If a propagandist can build a personalized profile of an individual’s intellectual weaknesses and craft messages to exploit them, such circumvention might be made more effective. Even worse, if individuals are indoctrinated to embrace irrationality as a part of their “education,” then (as Dr. Malone observed) these “educated” people will be even more susceptible to the influence of propaganda than the relatively undereducated “deplorables.” Not only crony internet firms, but government-controlled schools too have a lot to do with the contemporary trend towards increased susceptibility to manipulation.

Another way to address these questions is with the economic inference that one can’t benefit reliably from information derived from other people’s rationality and experiences whenever a monopolistic “gatekeeper” stands in the way. Such gatekeepers are incentivized to manufacture and selectively amplify falsehoods that better suit the gatekeeper’s interests, while preventing dissenting truth-tellers from being heard. What Dr. Malone calls “surveillance capitalism” is better described as “surveillance corporatism,” where selective subsidies, threats of regulation, immunities from lawsuits, and discrimination by privileged financial and investment firms favors government-compliant gatekeepers over competitors who happen to offer more privacy and/or fewer restrictions on speech. Interventionism has helped create the internet environment that is so hostile to privacy and to dissenting speech.

What manipulative “psywar” techniques boil down to is centralizing control over the flow of information and undermining the confidence that individuals have in using their own faculties to sense, feel, think, and act for themselves. Dr. Malone’s observations about attempts by elites to engineer free-floating anxiety, a sense of unreality, a hypnotic adherence to charismatic authority figures, etc., on a global scale in connection with the Covid pandemic response speak directly to these points.

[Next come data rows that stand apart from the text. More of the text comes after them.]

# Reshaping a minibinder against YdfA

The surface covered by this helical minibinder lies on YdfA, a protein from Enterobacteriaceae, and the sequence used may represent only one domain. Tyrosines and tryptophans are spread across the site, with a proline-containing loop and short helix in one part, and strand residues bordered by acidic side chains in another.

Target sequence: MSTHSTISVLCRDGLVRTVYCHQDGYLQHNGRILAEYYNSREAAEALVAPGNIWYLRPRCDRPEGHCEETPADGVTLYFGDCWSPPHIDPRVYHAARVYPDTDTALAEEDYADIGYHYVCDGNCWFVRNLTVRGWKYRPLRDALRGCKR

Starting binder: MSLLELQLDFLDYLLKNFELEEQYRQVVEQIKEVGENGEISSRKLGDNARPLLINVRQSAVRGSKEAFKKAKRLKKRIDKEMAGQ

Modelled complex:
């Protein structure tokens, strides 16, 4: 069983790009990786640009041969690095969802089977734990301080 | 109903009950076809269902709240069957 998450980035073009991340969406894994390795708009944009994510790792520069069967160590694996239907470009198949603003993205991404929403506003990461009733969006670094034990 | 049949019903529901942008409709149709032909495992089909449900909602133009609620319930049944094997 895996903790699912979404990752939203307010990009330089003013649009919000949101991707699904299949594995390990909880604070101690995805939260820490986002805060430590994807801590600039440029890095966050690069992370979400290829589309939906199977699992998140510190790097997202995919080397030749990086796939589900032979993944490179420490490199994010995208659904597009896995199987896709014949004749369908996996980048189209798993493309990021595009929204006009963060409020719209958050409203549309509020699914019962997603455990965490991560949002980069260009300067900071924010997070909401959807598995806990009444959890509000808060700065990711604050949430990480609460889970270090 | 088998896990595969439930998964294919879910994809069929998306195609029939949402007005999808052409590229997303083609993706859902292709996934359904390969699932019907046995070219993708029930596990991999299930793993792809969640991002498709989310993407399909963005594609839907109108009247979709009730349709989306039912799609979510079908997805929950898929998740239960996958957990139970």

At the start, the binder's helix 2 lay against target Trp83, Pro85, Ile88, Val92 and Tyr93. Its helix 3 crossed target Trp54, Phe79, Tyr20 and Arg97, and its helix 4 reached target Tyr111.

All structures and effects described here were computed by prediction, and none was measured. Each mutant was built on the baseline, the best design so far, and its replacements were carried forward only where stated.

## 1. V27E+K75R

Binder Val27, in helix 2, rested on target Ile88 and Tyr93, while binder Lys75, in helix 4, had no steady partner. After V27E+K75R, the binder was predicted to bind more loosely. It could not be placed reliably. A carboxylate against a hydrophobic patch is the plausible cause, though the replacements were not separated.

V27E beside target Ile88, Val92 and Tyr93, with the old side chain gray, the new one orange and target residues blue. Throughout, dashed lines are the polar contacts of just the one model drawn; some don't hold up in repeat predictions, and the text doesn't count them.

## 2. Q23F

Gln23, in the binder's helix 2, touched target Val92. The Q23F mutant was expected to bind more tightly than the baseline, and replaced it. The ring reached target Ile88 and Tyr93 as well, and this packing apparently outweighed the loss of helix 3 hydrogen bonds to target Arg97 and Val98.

However, we have also witnessed widespread grass-roots opposition to “psywar” narratives and censorship emerging, some of it inspired by Dr. Malone himself when he famously broadcast his observations about “mass formation” on Joe Rogan’s podcast. The good news is that the self-evident truth of each person’s purposefulness implies that each of us still has the power to keep our own beliefs and values anchored in our own rational understanding of the world, regardless of whatever nonsense we are fed. The empirical evidence that points to censorship and gaslighting have not become universal yet, let alone having spawned a global backlash.

Looking forward to a society based on liberty and peacefully-acquired ownership rights, such widespread threats to privacy and free speech aren’t likely to arise. Market competition may incentivize profit-seeking businesses to create internet services that better promote our free speech and privacy. To be sure, free competition by itself is not an ironclad guarantee against malignant influence. Falsehoods—whether manufactured by propagandists serving their own interests or spontaneously arising and propagating through a process of cultural evolution—will always be competing against truths that spring from one’s own intellect, from truth-tellers combatting the falsehoods, or from received traditions that happen to reflect the reasoned wisdom of prior generations.

It is still up to each individual actor to take an active role in continually improving their own beliefs and evaluative principles, always honing their generation of ex ante utility scales to better optimize their ex post experiences of satisfaction. The ultimate responsibility for guarding against deception and manipulation and for achieving such personal moral progress rests with each individual. First, one must understand and cherish open, rational discourse and selective disclosures of personal information before markets can properly align information flows to one’s needs.